/---
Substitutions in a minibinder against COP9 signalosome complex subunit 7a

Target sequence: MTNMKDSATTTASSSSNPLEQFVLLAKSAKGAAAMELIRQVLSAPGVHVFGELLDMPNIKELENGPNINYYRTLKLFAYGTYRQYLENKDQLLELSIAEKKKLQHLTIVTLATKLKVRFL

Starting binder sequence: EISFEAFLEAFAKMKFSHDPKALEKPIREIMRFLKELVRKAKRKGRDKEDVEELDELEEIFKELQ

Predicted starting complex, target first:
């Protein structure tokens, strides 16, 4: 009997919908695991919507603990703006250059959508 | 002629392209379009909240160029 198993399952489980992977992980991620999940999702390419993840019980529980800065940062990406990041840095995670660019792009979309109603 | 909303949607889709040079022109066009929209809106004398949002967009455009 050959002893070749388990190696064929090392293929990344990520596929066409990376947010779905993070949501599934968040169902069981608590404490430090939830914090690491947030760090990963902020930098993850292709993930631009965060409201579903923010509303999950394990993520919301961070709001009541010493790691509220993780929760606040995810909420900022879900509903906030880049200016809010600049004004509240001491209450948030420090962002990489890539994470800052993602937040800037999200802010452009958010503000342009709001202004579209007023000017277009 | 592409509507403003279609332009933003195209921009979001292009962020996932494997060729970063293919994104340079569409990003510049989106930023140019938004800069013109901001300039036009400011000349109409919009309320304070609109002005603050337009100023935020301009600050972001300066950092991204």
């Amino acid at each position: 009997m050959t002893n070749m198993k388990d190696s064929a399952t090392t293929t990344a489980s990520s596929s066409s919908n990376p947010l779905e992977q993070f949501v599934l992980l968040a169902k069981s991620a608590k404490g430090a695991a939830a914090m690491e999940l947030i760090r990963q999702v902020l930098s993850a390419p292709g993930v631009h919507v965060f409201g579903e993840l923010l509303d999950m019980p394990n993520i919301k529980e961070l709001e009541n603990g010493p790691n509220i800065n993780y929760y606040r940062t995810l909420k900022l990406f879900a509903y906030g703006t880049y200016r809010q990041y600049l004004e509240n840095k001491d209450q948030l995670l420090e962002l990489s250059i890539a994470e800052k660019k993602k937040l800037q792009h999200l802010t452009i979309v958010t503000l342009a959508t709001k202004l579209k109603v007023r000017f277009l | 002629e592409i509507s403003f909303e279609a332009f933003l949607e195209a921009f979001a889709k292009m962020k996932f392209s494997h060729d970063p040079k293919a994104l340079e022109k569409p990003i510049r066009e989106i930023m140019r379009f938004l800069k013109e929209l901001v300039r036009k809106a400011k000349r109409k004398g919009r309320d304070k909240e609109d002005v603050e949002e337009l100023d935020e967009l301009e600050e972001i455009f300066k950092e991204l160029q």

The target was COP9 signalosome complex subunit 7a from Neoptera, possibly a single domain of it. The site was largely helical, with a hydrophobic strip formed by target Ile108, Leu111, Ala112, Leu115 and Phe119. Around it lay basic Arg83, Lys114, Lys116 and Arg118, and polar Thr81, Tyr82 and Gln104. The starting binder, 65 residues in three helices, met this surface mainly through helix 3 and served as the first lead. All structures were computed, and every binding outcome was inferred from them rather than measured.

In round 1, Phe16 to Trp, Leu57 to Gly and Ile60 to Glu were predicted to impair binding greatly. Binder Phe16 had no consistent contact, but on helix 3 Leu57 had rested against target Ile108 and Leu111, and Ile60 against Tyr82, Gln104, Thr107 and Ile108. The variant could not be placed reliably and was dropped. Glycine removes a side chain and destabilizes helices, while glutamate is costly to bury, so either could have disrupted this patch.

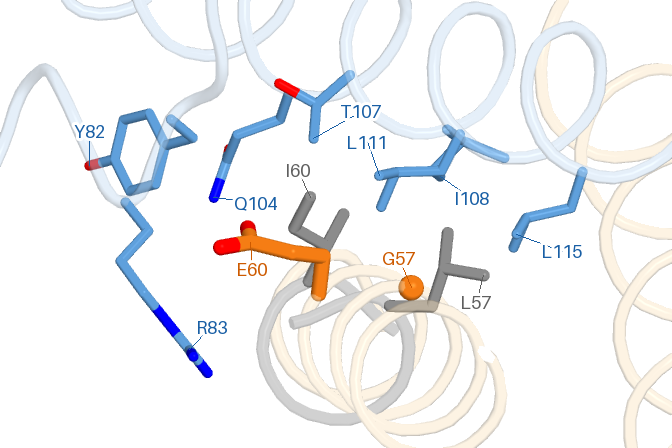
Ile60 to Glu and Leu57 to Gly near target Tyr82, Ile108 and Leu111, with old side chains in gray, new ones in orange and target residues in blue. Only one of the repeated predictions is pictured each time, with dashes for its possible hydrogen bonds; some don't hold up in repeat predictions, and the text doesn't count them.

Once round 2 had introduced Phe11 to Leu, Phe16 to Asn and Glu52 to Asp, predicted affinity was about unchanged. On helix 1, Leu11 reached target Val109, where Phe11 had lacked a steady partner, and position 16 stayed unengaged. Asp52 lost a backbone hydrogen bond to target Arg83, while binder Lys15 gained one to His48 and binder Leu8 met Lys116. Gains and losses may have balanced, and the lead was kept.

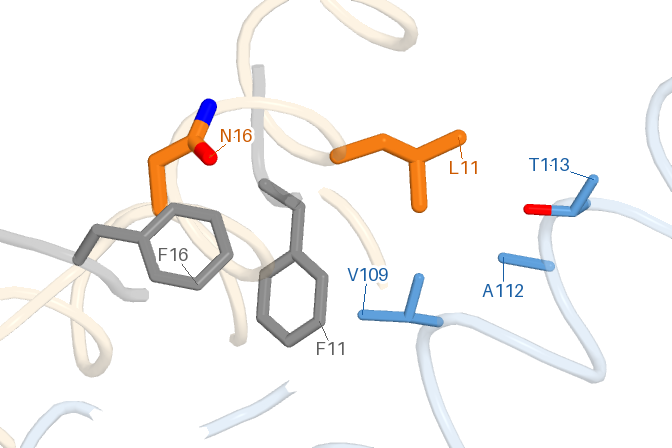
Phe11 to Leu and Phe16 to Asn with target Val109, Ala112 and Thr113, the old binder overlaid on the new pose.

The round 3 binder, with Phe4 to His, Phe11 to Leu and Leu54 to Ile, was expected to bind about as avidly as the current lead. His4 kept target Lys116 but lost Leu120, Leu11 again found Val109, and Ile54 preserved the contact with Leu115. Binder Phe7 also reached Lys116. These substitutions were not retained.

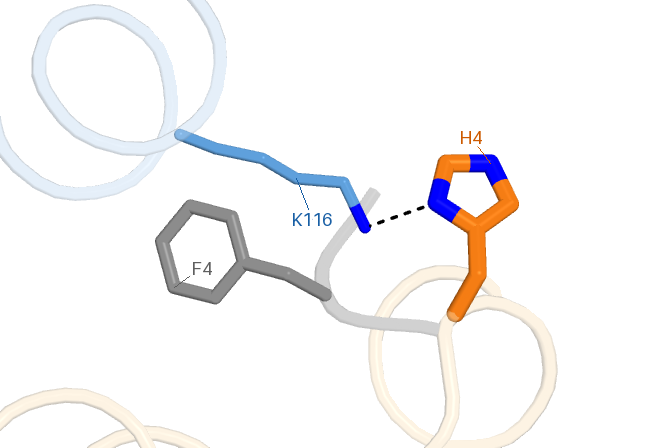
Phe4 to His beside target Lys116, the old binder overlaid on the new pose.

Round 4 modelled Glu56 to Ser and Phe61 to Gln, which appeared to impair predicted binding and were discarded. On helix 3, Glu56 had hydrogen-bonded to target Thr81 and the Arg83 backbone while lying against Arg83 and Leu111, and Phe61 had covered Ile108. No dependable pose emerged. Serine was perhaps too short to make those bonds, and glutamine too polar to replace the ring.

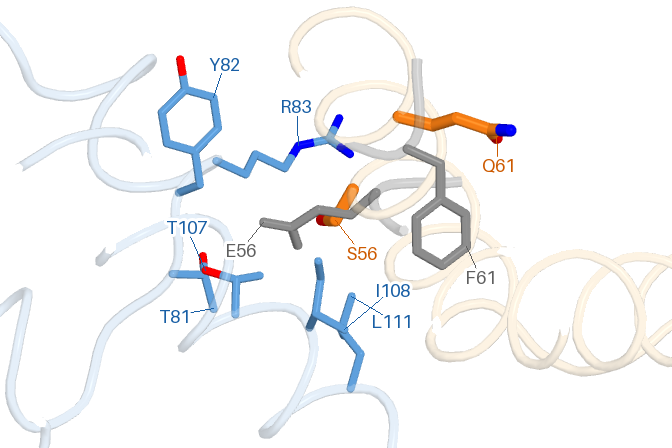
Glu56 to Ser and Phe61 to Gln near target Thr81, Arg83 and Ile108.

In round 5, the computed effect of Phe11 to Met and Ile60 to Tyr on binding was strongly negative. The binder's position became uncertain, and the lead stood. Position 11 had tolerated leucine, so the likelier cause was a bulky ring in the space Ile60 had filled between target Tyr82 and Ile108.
\---
■ PROBLEM REQUIREMENTS: Although the records above contain pictures, the copy must not; set down exactly the lines from the one with "In round 1, Phe16" up to and including the one with "Glu56 to Ser and Phe61 to Gln near".

■ YOUR RESPONSE:
In round 1, Phe16 to Trp, Leu57 to Gly and Ile60 to Glu were predicted to impair binding greatly. Binder Phe16 had no consistent contact, but on helix 3 Leu57 had rested against target Ile108 and Leu111, and Ile60 against Tyr82, Gln104, Thr107 and Ile108. The variant could not be placed reliably and was dropped. Glycine removes a side chain and destabilizes helices, while glutamate is costly to bury, so either could have disrupted this patch.

Ile60 to Glu and Leu57 to Gly near target Tyr82, Ile108 and Leu111, with old side chains in gray, new ones in orange and target residues in blue. Only one of the repeated predictions is pictured each time, with dashes for its possible hydrogen bonds; some don't hold up in repeat predictions, and the text doesn't count them.

Once round 2 had introduced Phe11 to Leu, Phe16 to Asn and Glu52 to Asp, predicted affinity was about unchanged. On helix 1, Leu11 reached target Val109, where Phe11 had lacked a steady partner, and position 16 stayed unengaged. Asp52 lost a backbone hydrogen bond to target Arg83, while binder Lys15 gained one to His48 and binder Leu8 met Lys116. Gains and losses may have balanced, and the lead was kept.

Phe11 to Leu and Phe16 to Asn with target Val109, Ala112 and Thr113, the old binder overlaid on the new pose.

The round 3 binder, with Phe4 to His, Phe11 to Leu and Leu54 to Ile, was expected to bind about as avidly as the current lead. His4 kept target Lys116 but lost Leu120, Leu11 again found Val109, and Ile54 preserved the contact with Leu115. Binder Phe7 also reached Lys116. These substitutions were not retained.

Phe4 to His beside target Lys116, the old binder overlaid on the new pose.

Round 4 modelled Glu56 to Ser and Phe61 to Gln, which appeared to impair predicted binding and were discarded. On helix 3, Glu56 had hydrogen-bonded to target Thr81 and the Arg83 backbone while lying against Arg83 and Leu111, and Phe61 had covered Ile108. No dependable pose emerged. Serine was perhaps too short to make those bonds, and glutamine too polar to replace the ring.

Glu56 to Ser and Phe61 to Gln near target Thr81, Arg83 and Ile108.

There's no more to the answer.